__What this task involves__
From the listing below, pick out each line with the word "family".
[[ Listed records, beginning ]]
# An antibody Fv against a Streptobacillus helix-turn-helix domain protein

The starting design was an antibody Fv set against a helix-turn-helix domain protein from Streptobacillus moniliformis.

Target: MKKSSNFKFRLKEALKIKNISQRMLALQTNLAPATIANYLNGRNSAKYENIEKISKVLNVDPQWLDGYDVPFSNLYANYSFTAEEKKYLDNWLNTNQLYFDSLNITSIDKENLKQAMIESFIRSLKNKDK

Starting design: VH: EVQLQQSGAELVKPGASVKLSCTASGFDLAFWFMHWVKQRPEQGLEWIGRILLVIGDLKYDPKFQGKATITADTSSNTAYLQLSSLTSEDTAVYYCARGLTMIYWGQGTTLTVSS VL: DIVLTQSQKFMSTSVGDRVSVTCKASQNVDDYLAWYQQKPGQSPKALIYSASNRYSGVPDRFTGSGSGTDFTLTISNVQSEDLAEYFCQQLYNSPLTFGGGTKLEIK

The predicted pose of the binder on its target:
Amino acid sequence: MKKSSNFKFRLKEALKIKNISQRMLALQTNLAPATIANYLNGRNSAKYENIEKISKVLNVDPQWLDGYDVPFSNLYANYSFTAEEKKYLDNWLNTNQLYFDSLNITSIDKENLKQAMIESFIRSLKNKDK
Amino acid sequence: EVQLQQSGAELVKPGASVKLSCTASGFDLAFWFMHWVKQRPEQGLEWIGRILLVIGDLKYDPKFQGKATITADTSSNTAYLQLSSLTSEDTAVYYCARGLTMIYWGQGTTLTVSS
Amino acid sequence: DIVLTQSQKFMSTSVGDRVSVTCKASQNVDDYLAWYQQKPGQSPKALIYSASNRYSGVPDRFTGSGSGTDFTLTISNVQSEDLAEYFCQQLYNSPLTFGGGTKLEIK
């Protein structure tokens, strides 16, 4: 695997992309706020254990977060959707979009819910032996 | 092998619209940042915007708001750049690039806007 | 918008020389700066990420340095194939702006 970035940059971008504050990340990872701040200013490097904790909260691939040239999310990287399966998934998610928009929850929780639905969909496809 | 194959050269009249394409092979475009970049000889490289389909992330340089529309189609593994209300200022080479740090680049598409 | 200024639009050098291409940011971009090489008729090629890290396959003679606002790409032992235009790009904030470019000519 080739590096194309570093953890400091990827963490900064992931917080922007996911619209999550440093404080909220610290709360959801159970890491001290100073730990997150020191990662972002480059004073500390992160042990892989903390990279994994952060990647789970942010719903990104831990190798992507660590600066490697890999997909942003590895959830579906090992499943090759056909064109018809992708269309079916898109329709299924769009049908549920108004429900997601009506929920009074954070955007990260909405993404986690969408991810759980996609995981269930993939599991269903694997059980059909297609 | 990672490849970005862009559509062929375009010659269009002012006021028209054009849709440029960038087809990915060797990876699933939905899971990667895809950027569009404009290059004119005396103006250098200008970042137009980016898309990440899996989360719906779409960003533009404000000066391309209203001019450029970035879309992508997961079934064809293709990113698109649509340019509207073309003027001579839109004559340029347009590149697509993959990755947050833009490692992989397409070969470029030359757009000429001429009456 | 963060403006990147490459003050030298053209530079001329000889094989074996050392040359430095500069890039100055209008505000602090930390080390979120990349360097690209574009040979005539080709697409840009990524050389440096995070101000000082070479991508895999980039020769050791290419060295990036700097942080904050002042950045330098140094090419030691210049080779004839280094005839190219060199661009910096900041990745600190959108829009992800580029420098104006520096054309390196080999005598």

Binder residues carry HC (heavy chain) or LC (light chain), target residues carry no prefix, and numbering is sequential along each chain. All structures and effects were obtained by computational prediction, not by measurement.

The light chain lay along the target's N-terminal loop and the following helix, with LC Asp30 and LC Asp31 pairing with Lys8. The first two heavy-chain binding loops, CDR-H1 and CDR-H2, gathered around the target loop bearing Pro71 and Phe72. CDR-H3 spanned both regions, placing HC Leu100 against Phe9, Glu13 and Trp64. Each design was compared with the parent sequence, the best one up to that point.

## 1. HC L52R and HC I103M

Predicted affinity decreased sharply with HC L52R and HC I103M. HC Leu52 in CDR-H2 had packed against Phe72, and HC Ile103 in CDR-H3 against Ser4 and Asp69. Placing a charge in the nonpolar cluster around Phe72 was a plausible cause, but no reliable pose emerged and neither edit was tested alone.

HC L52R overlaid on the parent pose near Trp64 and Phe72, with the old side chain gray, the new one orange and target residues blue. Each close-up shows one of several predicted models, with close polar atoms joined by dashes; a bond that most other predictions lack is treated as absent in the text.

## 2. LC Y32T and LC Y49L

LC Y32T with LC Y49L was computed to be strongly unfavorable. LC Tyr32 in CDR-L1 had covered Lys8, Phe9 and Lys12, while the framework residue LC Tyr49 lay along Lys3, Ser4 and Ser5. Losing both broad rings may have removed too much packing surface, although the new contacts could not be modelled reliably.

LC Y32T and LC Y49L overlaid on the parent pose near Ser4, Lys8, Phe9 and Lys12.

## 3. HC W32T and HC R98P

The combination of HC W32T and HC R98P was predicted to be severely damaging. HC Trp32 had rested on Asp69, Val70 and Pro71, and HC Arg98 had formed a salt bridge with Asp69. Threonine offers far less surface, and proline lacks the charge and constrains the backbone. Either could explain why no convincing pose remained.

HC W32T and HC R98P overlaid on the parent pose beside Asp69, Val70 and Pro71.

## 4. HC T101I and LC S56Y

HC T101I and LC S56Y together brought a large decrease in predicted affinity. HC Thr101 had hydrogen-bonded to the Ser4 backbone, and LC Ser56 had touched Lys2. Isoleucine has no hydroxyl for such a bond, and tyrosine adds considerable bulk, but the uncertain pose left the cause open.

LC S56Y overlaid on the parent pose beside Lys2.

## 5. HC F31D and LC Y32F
[[ Listed records, end ]]
[[ Listed records, beginning ]]
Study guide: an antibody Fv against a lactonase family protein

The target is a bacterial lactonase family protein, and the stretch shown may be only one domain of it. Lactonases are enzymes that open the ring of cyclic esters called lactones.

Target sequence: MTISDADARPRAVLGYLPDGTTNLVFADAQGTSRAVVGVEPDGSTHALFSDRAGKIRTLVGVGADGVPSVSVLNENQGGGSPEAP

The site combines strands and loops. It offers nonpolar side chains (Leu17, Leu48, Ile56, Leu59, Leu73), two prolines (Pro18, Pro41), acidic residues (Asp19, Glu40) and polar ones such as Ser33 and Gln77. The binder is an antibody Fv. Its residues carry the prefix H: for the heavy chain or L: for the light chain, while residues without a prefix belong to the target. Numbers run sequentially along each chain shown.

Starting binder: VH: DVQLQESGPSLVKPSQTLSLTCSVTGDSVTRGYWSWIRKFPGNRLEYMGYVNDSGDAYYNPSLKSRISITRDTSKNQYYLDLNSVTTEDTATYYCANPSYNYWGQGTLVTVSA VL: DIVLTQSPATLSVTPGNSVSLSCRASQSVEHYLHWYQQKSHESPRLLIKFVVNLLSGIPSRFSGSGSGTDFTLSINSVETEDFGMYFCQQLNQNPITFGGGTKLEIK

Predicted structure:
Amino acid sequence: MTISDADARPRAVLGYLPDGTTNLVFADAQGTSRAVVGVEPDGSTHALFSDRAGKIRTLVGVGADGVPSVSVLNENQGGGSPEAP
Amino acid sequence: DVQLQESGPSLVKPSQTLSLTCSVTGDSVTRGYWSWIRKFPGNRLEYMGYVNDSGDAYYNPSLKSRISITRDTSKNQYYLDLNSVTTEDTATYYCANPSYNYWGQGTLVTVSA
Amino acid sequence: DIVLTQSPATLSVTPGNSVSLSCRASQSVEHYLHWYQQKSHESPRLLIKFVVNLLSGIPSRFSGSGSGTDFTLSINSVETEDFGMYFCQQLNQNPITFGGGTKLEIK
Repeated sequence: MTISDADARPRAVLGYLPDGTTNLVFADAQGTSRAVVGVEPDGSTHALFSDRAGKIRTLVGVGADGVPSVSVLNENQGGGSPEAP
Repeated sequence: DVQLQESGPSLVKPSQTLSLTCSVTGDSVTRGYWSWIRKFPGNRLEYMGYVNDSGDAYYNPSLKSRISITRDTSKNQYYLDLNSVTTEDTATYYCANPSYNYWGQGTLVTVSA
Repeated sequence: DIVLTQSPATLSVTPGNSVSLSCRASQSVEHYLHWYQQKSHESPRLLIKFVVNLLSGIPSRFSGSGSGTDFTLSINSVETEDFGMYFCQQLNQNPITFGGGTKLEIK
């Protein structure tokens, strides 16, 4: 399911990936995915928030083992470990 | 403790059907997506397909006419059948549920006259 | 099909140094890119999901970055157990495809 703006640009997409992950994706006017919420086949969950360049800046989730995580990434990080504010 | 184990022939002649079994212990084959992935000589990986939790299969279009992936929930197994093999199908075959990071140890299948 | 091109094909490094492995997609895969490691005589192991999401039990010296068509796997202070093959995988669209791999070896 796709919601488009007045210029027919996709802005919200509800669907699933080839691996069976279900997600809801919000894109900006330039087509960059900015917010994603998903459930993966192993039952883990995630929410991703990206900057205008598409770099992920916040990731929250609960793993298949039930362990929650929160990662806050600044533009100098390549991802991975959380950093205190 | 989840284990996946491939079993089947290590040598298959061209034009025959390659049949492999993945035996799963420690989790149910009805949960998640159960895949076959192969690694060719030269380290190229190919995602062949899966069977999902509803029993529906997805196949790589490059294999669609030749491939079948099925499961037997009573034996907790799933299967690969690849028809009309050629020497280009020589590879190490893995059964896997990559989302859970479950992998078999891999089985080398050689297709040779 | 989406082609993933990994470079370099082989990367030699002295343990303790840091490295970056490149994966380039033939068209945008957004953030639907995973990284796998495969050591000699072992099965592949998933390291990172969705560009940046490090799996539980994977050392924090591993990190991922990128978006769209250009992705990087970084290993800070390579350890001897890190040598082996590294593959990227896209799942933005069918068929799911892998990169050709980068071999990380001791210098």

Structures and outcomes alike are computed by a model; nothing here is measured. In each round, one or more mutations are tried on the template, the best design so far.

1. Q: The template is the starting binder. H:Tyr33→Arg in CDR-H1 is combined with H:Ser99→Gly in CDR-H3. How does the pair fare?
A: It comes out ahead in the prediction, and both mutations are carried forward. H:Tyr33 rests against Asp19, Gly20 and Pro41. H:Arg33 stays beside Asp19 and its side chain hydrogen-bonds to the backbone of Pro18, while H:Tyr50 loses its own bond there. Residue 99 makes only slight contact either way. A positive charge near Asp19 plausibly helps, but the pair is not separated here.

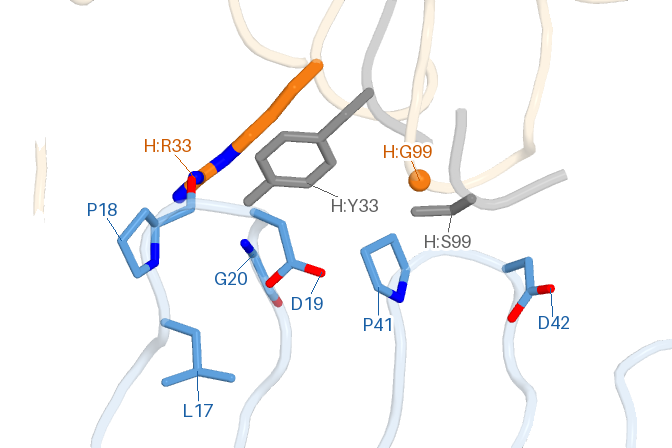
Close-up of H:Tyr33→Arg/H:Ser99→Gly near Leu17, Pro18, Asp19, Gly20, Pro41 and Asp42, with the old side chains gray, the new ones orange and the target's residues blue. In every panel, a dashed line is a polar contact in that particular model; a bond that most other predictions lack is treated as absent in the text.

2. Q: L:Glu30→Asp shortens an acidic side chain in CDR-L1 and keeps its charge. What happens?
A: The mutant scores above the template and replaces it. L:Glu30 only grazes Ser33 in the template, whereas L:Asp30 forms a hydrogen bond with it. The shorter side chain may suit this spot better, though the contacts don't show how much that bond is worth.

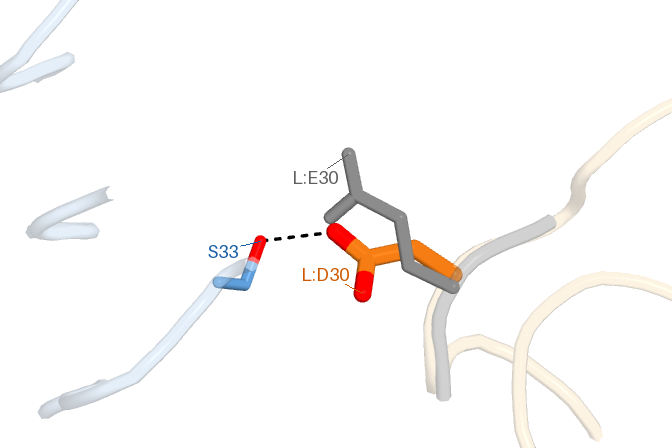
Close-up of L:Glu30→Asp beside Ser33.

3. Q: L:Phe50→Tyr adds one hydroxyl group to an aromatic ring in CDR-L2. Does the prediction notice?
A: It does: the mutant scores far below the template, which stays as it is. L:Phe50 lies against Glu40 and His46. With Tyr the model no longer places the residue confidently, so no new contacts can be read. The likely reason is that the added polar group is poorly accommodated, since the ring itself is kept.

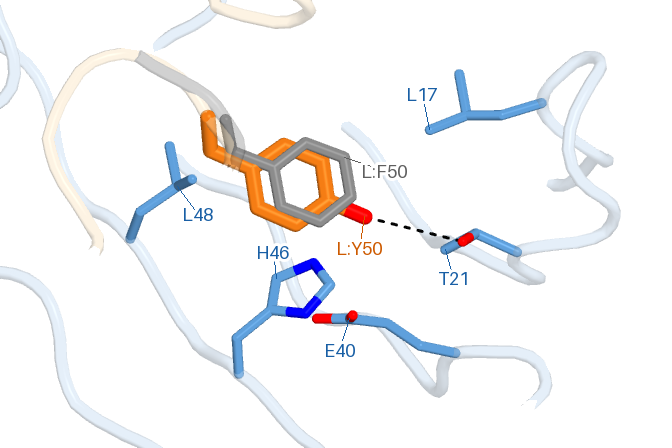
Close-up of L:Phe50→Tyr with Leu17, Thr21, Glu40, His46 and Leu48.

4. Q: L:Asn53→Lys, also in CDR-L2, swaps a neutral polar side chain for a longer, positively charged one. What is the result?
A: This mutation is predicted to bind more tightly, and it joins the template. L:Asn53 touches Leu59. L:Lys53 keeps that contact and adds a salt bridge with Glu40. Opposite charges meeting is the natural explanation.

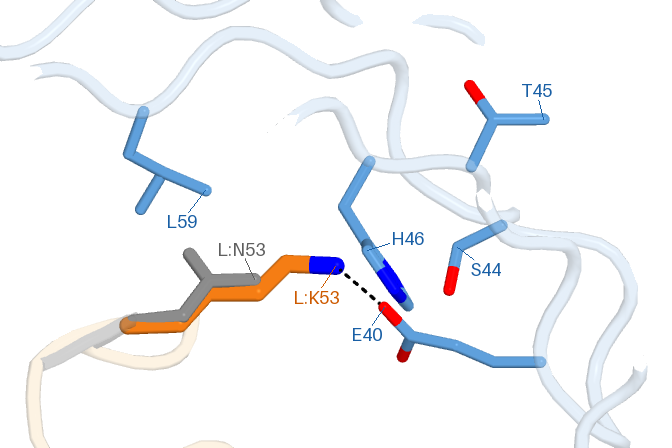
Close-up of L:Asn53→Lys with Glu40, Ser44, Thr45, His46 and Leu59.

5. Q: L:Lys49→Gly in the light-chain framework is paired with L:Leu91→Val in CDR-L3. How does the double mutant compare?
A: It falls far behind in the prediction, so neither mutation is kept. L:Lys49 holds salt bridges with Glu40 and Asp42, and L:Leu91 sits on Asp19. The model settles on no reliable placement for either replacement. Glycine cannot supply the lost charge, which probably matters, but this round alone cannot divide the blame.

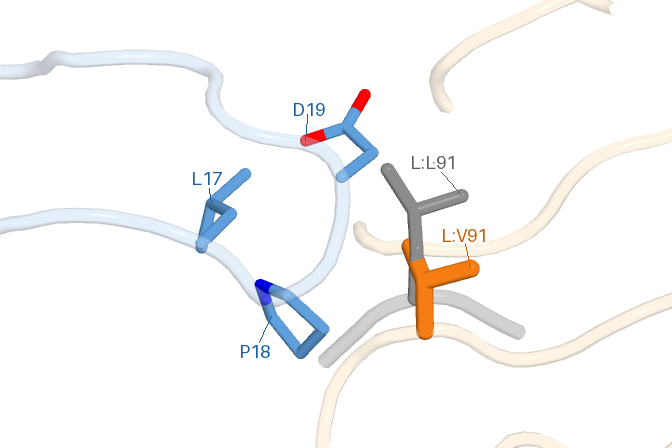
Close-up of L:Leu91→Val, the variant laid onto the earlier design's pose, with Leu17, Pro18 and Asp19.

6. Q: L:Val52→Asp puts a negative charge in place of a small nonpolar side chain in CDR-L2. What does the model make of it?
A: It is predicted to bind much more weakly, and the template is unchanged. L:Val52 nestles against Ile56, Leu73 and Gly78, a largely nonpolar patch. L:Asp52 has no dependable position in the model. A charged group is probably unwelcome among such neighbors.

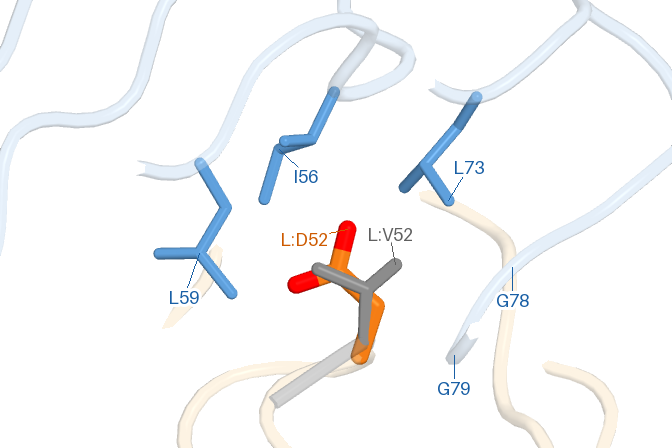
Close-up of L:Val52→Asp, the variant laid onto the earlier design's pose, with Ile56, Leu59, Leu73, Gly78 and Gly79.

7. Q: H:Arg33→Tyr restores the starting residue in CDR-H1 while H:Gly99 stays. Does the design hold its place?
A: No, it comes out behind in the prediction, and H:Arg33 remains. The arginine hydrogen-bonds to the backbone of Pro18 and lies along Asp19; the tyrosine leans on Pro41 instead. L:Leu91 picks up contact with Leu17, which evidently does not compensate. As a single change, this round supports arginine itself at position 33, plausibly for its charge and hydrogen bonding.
[[ Listed records, end ]]
__Your solution__
Study guide: an antibody Fv against a lactonase family protein
The target is a bacterial lactonase family protein, and the stretch shown may be only one domain of it. Lactonases are enzymes that open the ring of cyclic esters called lactones.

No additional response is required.